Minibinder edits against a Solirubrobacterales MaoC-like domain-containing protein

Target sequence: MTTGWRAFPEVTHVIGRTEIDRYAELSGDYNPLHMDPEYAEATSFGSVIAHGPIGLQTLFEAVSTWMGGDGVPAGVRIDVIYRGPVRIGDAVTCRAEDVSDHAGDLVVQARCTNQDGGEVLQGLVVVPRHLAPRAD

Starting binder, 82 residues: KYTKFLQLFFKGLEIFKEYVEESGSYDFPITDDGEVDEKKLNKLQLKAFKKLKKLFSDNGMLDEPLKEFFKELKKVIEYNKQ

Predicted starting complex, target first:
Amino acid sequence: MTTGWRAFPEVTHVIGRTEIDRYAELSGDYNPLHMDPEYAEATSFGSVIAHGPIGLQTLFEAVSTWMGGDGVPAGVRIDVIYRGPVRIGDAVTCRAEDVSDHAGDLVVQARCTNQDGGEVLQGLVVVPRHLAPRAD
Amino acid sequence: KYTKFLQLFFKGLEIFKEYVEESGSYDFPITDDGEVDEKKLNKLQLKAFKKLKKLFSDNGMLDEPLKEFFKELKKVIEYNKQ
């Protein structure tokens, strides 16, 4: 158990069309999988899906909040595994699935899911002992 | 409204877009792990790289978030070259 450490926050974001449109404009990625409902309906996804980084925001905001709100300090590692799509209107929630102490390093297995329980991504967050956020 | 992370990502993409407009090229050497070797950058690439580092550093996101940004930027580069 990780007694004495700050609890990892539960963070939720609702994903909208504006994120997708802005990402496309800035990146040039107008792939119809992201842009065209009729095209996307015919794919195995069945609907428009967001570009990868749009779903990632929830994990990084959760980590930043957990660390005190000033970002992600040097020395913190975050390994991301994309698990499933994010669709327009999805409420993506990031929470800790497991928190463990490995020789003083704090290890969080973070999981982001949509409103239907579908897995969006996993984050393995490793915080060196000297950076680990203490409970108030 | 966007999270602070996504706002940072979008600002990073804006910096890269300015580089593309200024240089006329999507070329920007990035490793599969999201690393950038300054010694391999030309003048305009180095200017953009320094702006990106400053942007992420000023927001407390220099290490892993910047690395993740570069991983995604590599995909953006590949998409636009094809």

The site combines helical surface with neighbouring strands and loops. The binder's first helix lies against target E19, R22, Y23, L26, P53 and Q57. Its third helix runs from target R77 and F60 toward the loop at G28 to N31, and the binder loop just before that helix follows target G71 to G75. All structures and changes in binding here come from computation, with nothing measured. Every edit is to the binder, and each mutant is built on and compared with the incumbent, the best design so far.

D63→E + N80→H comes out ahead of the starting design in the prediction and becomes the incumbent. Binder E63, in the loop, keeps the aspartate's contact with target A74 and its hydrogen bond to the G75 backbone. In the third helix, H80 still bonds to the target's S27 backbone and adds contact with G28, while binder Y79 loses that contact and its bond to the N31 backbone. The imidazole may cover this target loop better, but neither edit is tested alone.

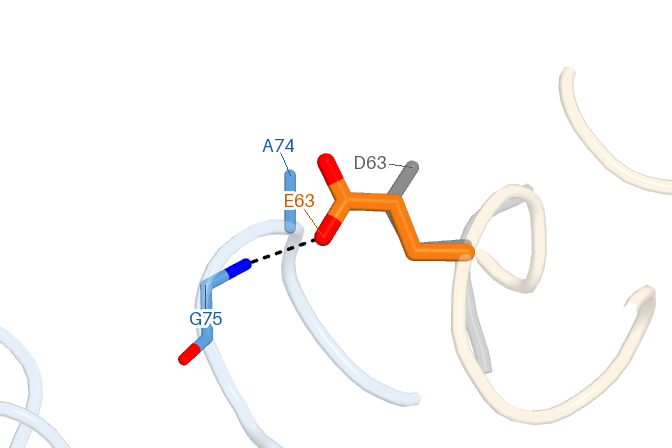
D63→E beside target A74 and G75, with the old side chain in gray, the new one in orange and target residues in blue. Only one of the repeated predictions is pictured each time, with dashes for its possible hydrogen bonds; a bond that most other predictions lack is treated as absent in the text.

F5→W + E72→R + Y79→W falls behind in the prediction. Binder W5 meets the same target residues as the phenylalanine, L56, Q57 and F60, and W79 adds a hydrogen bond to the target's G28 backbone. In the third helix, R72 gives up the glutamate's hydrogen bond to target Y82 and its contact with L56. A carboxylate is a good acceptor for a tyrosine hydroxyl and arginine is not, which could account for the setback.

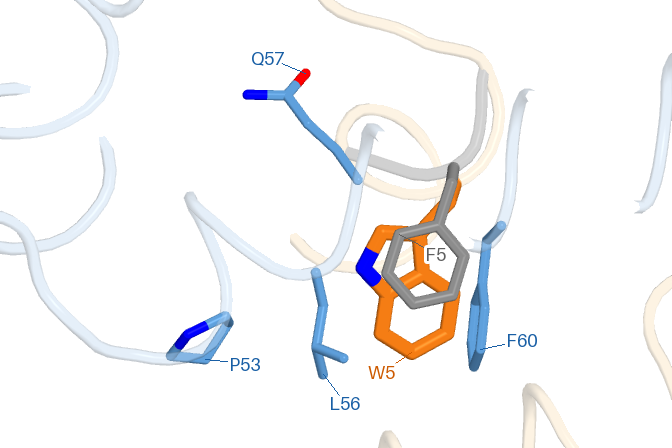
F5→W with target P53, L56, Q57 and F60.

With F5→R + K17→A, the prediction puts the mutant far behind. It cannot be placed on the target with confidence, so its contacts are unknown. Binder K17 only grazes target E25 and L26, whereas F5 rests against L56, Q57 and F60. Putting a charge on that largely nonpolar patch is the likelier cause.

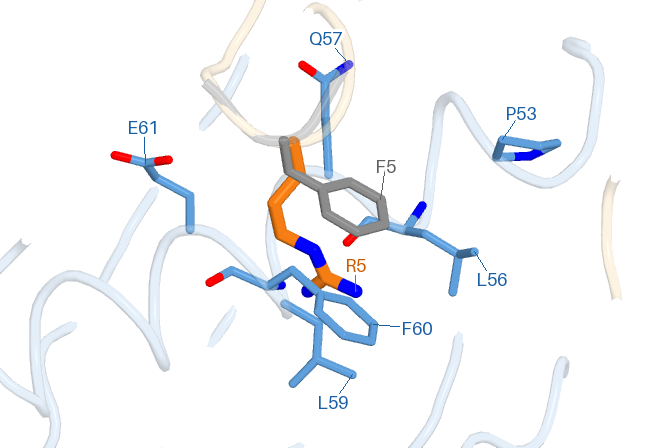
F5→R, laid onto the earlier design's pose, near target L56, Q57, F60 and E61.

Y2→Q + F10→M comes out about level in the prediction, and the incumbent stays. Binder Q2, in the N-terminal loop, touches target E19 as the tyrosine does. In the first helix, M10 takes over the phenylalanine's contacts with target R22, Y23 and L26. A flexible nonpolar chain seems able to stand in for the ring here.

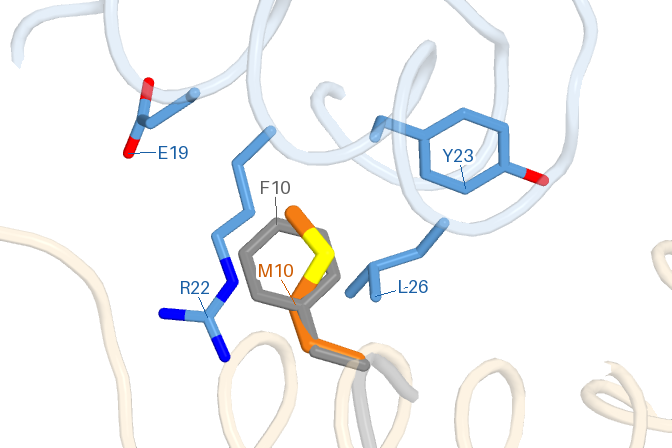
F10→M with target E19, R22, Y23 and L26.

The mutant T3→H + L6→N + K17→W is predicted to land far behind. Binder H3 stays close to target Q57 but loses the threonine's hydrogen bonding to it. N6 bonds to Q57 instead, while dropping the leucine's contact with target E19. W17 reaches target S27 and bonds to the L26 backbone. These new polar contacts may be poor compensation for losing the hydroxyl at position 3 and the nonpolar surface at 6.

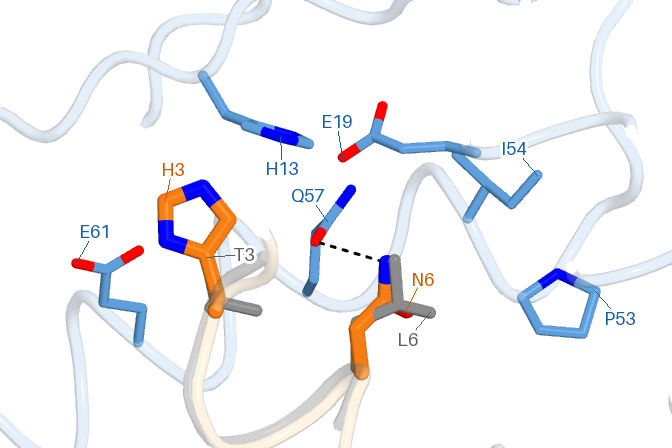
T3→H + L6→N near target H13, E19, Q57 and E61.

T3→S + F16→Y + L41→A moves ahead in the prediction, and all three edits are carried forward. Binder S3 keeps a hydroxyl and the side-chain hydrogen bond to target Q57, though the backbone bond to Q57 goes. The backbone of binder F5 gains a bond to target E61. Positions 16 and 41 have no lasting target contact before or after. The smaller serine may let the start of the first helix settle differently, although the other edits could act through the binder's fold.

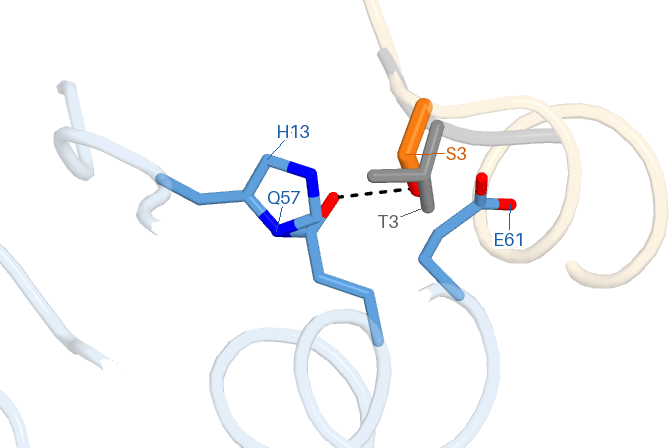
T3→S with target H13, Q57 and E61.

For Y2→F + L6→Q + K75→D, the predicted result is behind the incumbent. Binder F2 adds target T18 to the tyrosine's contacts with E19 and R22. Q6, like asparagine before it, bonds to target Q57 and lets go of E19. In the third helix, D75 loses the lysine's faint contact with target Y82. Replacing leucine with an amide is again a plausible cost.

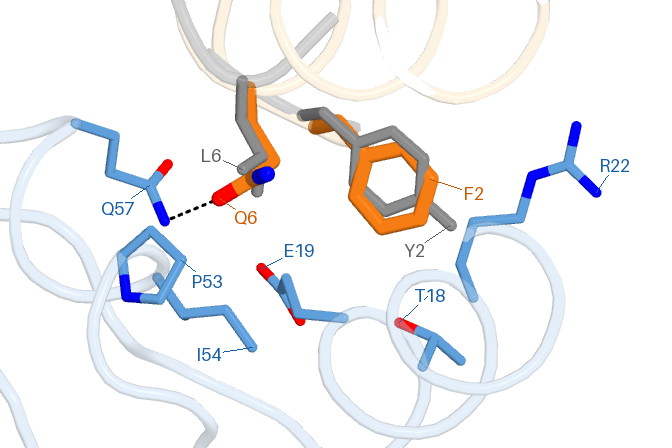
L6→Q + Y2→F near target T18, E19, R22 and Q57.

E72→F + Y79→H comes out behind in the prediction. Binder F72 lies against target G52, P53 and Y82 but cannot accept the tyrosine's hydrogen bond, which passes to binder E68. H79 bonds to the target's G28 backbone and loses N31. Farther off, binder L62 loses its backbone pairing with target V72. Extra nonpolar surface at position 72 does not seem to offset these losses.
# # # # #
### [PROBLEM STATEMENT]
Send back the data above word for word, with the pictures left out.

### [EXERCISE RESULT]
Minibinder edits against a Solirubrobacterales MaoC-like domain-containing protein

Target sequence: MTTGWRAFPEVTHVIGRTEIDRYAELSGDYNPLHMDPEYAEATSFGSVIAHGPIGLQTLFEAVSTWMGGDGVPAGVRIDVIYRGPVRIGDAVTCRAEDVSDHAGDLVVQARCTNQDGGEVLQGLVVVPRHLAPRAD

Starting binder, 82 residues: KYTKFLQLFFKGLEIFKEYVEESGSYDFPITDDGEVDEKKLNKLQLKAFKKLKKLFSDNGMLDEPLKEFFKELKKVIEYNKQ

Predicted starting complex, target first:
Amino acid sequence: MTTGWRAFPEVTHVIGRTEIDRYAELSGDYNPLHMDPEYAEATSFGSVIAHGPIGLQTLFEAVSTWMGGDGVPAGVRIDVIYRGPVRIGDAVTCRAEDVSDHAGDLVVQARCTNQDGGEVLQGLVVVPRHLAPRAD
Amino acid sequence: KYTKFLQLFFKGLEIFKEYVEESGSYDFPITDDGEVDEKKLNKLQLKAFKKLKKLFSDNGMLDEPLKEFFKELKKVIEYNKQ
């Protein structure tokens, strides 16, 4: 158990069309999988899906909040595994699935899911002992 | 409204877009792990790289978030070259 450490926050974001449109404009990625409902309906996804980084925001905001709100300090590692799509209107929630102490390093297995329980991504967050956020 | 992370990502993409407009090229050497070797950058690439580092550093996101940004930027580069 990780007694004495700050609890990892539960963070939720609702994903909208504006994120997708802005990402496309800035990146040039107008792939119809992201842009065209009729095209996307015919794919195995069945609907428009967001570009990868749009779903990632929830994990990084959760980590930043957990660390005190000033970002992600040097020395913190975050390994991301994309698990499933994010669709327009999805409420993506990031929470800790497991928190463990490995020789003083704090290890969080973070999981982001949509409103239907579908897995969006996993984050393995490793915080060196000297950076680990203490409970108030 | 966007999270602070996504706002940072979008600002990073804006910096890269300015580089593309200024240089006329999507070329920007990035490793599969999201690393950038300054010694391999030309003048305009180095200017953009320094702006990106400053942007992420000023927001407390220099290490892993910047690395993740570069991983995604590599995909953006590949998409636009094809």

The site combines helical surface with neighbouring strands and loops. The binder's first helix lies against target E19, R22, Y23, L26, P53 and Q57. Its third helix runs from target R77 and F60 toward the loop at G28 to N31, and the binder loop just before that helix follows target G71 to G75. All structures and changes in binding here come from computation, with nothing measured. Every edit is to the binder, and each mutant is built on and compared with the incumbent, the best design so far.

D63→E + N80→H comes out ahead of the starting design in the prediction and becomes the incumbent. Binder E63, in the loop, keeps the aspartate's contact with target A74 and its hydrogen bond to the G75 backbone. In the third helix, H80 still bonds to the target's S27 backbone and adds contact with G28, while binder Y79 loses that contact and its bond to the N31 backbone. The imidazole may cover this target loop better, but neither edit is tested alone.

D63→E beside target A74 and G75, with the old side chain in gray, the new one in orange and target residues in blue. Only one of the repeated predictions is pictured each time, with dashes for its possible hydrogen bonds; a bond that most other predictions lack is treated as absent in the text.

F5→W + E72→R + Y79→W falls behind in the prediction. Binder W5 meets the same target residues as the phenylalanine, L56, Q57 and F60, and W79 adds a hydrogen bond to the target's G28 backbone. In the third helix, R72 gives up the glutamate's hydrogen bond to target Y82 and its contact with L56. A carboxylate is a good acceptor for a tyrosine hydroxyl and arginine is not, which could account for the setback.

F5→W with target P53, L56, Q57 and F60.

With F5→R + K17→A, the prediction puts the mutant far behind. It cannot be placed on the target with confidence, so its contacts are unknown. Binder K17 only grazes target E25 and L26, whereas F5 rests against L56, Q57 and F60. Putting a charge on that largely nonpolar patch is the likelier cause.

F5→R, laid onto the earlier design's pose, near target L56, Q57, F60 and E61.

Y2→Q + F10→M comes out about level in the prediction, and the incumbent stays. Binder Q2, in the N-terminal loop, touches target E19 as the tyrosine does. In the first helix, M10 takes over the phenylalanine's contacts with target R22, Y23 and L26. A flexible nonpolar chain seems able to stand in for the ring here.

F10→M with target E19, R22, Y23 and L26.

The mutant T3→H + L6→N + K17→W is predicted to land far behind. Binder H3 stays close to target Q57 but loses the threonine's hydrogen bonding to it. N6 bonds to Q57 instead, while dropping the leucine's contact with target E19. W17 reaches target S27 and bonds to the L26 backbone. These new polar contacts may be poor compensation for losing the hydroxyl at position 3 and the nonpolar surface at 6.

T3→H + L6→N near target H13, E19, Q57 and E61.

T3→S + F16→Y + L41→A moves ahead in the prediction, and all three edits are carried forward. Binder S3 keeps a hydroxyl and the side-chain hydrogen bond to target Q57, though the backbone bond to Q57 goes. The backbone of binder F5 gains a bond to target E61. Positions 16 and 41 have no lasting target contact before or after. The smaller serine may let the start of the first helix settle differently, although the other edits could act through the binder's fold.

T3→S with target H13, Q57 and E61.

For Y2→F + L6→Q + K75→D, the predicted result is behind the incumbent. Binder F2 adds target T18 to the tyrosine's contacts with E19 and R22. Q6, like asparagine before it, bonds to target Q57 and lets go of E19. In the third helix, D75 loses the lysine's faint contact with target Y82. Replacing leucine with an amide is again a plausible cost.

L6→Q + Y2→F near target T18, E19, R22 and Q57.

E72→F + Y79→H comes out behind in the prediction. Binder F72 lies against target G52, P53 and Y82 but cannot accept the tyrosine's hydrogen bond, which passes to binder E68. H79 bonds to the target's G28 backbone and loses N31. Farther off, binder L62 loses its backbone pairing with target V72. Extra nonpolar surface at position 72 does not seem to offset these losses.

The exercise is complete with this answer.